Review Output Format

## Review Summary

**Overall Score**: 6.5/10
**Recommendation**: Minor Revision

### Strengths
1. Novel application of contrastive learning to molecular fingerprints
2. Comprehensive ablation study across 4 benchmark datasets
3. Clear explanation of the biological motivation

### Weaknesses
1. Limited comparison with recent graph neural network baselines (2024+)
2. Statistical significance not reported for main results
3. Interpretability analysis is superficial

### Questions for Authors
1. How does performance scale with dataset size?

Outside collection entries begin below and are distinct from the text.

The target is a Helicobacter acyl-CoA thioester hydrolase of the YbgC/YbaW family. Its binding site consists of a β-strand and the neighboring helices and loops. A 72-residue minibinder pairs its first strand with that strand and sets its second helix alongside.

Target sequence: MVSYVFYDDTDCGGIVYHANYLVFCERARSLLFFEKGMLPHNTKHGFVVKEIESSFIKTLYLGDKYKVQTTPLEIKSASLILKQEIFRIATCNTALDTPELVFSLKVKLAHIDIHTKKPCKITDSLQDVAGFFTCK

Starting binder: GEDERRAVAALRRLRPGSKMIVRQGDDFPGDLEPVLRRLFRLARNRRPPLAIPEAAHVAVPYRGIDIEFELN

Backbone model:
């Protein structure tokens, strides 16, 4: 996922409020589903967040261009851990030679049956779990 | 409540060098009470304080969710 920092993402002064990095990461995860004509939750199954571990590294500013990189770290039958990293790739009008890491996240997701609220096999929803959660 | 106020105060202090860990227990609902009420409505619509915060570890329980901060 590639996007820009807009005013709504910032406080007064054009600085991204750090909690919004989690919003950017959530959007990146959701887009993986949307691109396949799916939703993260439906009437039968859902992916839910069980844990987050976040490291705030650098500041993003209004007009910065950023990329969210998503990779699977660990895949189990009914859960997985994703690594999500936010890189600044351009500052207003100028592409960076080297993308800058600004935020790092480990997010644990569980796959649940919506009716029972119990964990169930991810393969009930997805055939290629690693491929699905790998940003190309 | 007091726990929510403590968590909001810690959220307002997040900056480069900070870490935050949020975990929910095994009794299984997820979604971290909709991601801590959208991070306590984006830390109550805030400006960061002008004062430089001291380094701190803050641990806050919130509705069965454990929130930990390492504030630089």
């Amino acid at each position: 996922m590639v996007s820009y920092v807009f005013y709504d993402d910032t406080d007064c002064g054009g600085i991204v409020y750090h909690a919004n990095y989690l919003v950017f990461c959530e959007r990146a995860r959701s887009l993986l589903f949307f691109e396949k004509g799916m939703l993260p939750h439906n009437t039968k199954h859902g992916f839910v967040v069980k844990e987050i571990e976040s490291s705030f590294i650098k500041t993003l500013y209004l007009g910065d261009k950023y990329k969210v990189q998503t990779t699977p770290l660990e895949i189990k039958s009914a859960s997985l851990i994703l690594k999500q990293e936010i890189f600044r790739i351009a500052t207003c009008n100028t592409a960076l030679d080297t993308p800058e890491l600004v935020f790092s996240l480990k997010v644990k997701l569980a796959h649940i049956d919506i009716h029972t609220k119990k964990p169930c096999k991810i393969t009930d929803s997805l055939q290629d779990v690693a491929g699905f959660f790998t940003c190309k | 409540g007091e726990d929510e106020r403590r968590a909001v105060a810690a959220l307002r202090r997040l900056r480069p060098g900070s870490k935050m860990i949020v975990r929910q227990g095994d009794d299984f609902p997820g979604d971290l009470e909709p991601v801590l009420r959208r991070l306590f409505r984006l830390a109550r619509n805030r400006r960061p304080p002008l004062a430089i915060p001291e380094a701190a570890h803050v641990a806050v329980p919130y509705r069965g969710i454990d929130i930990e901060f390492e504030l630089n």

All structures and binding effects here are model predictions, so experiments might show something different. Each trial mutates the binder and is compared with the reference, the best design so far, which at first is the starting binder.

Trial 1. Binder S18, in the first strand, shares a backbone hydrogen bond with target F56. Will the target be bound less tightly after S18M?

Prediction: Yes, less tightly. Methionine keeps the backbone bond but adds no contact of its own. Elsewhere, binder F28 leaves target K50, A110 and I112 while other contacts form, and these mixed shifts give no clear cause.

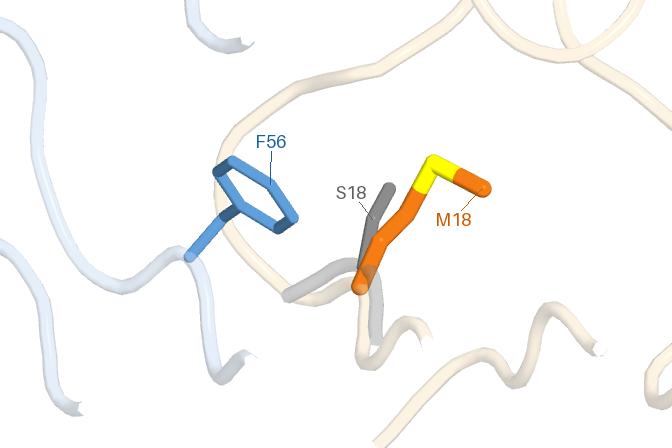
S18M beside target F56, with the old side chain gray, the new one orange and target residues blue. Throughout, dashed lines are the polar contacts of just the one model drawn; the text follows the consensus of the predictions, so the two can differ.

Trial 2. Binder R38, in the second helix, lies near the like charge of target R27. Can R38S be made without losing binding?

The smallest dataset has 5000 compounds.
2. What is the computational cost compared to traditional docking methods?

### Minor Issues
- Table 3 formatting is inconsistent
- Reference [24] appears to be a preprint; has it been published?

Use Cases for Researchers

1. Idea Stress-Testing

Before investing months in a research direction, run your idea through a simulated review panel to identify weaknesses early.

2. Literature Gap Discovery

Deploy agents with different domain expertise to independently survey a topic, then synthesize their findings to identify under-explored intersections.

3. Writing Feedback

Submit draft sections to simulated reviewers for constructive criticism on clarity, argumentation, and missing references.

4. Proposal Refinement

Iterate on grant proposals by having agents role-play as review panel members with different priorities (novelty, feasibility, broader impact).

Limitations and Ethics

  • AI-generated ideas are starting points, not final outputs: All ideas require human validation, domain expertise, and ethical review before pursuit.
  • Simulated review is not a substitute for real peer review: It can catch obvious issues but cannot replicate the full depth of expert human review.
  • Bias inheritance: Agent behaviors are shaped by their training data, which may reproduce biases in existing research communities.
  • Attribution: When using multi-agent idea generation, researchers should document the AI's role in the ideation process per their institution's guidelines.